The Solicitor for the Patent Office properly agrees with those principles of law but denies their applicability to the facts herein involved.
Counsel for appellant assert that, so far as the facts of this case are concerned, the cup-shaped member 58 is essentially a tube within the generic language of allowed claim 60.
That contention necessarily means that the shield 58 of Fig. 12, described in claim 28 as a "cup-shaped part with an integral base," must be construed to be a "tube" within the ordinary meaning of that term. The sole point for determination here, therefore, is whether such contention is correct.
The board, in denying a petition for reconsideration stated as follows: "* * * While it is true that the shielding member 58 of Figure 12 includes a tubular portion, when this member is considered in its entirety, it is not a tube but is rather of cup-shaped form and is so described in the specification. * * *" (Italics ours.)
We are in agreement with the reasoning of the board that "cup-shaped part" 58, considered in its entirety, is not a "tube." Nor do we think that the term "tube" includes a "cup-shaped part with an integral base" within the scope of its ordinary meaning.
There are various kinds of tubes but nowhere have we been able to find any similarity between "tube," in either a generic or specific sense, and the term "cup-shaped." The dictionaries are all to the same effect as may be illustrated by the following definition of the word "tube":
Webster's New International Dictionary, Second Edition, 1949:
"tube, n.

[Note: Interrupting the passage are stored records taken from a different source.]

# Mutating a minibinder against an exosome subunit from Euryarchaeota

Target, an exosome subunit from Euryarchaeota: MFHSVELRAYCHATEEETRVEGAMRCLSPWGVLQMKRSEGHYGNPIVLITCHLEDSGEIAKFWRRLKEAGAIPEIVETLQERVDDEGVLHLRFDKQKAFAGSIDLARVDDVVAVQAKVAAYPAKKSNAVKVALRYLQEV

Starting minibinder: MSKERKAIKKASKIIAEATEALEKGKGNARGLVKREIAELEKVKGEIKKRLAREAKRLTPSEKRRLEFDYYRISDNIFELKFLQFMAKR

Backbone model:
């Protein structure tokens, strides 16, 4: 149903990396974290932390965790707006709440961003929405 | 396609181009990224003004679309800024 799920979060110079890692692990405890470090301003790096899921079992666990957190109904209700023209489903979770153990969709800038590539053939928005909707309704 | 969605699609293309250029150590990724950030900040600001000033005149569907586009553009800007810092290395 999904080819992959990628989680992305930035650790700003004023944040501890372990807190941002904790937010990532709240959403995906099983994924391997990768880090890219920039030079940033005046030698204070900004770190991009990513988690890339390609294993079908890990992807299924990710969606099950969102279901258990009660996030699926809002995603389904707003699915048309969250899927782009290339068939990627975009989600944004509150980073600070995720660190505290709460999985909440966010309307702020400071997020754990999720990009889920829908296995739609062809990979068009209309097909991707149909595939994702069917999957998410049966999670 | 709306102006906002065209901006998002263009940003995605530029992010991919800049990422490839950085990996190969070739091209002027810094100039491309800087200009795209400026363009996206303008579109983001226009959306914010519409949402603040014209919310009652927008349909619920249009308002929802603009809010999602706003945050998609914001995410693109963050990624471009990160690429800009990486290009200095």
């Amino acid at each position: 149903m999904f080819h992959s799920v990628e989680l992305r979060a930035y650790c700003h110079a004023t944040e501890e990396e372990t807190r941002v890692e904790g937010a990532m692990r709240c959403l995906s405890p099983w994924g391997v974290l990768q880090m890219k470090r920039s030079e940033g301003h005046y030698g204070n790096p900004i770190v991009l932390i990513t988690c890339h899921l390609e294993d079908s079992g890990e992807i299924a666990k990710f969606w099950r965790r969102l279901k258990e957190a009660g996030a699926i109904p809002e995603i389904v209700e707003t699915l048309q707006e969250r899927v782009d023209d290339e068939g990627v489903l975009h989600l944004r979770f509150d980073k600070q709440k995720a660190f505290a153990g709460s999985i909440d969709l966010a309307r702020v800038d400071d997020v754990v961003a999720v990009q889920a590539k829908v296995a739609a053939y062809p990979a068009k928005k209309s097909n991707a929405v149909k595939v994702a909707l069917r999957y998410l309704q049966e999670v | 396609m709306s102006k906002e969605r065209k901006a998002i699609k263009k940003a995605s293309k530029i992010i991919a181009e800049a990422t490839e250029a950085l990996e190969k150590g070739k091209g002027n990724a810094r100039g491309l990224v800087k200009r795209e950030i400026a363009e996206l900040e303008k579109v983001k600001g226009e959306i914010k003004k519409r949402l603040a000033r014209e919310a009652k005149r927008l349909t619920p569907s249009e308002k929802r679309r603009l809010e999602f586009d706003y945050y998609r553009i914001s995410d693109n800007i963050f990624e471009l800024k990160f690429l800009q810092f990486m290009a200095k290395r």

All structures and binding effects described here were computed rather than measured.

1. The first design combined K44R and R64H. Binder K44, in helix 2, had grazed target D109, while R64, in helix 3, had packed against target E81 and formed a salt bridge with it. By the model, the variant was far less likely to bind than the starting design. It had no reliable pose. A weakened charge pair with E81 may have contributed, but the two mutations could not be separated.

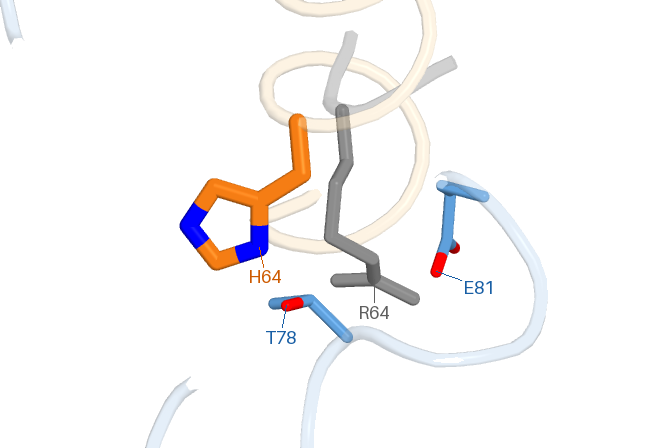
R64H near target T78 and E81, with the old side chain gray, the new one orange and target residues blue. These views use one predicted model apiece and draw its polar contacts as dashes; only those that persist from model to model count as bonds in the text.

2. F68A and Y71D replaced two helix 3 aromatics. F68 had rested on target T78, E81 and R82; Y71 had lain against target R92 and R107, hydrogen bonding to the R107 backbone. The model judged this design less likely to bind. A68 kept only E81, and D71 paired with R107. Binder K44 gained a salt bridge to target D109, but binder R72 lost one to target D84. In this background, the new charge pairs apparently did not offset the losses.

A hollow cylinder, of any material, to convey liquids or gases or for some other purpose; as, a fire tube; a water tube; a condenser tube * * * the tubes of a tubular bridge; a friction tube; the tube of a musical instrument; bronchial tube; a priming tube, etc.
"Any similar hollow conduit, often oval, square or polygonal in section." While a cup-shaped structure may contain a tubular or cylindrical portion, we cannot understand in what manner the term "tube" in claim 60 may properly be considered to encompass, within its ordinary meaning, the "cup-shaped part with an integral base" of claim 28 and shown in Fig. 12. As argued by counsel for appellant, terms in a claim should be considered to be used in their ordinary meaning. In our opinion, the use of the terms in issue, in the manner proposed by appellant, involves an unreasonably strained interpretation of their ordinary meaning. To permit such use would be to ignore the very rules of law which appellant avers are governing in this case.
We find no error in the holding of the Board of Appeals and its decision is accordingly affirmed.
GARRETT, Chief Judge, did not participate in the consideration or decision of this case.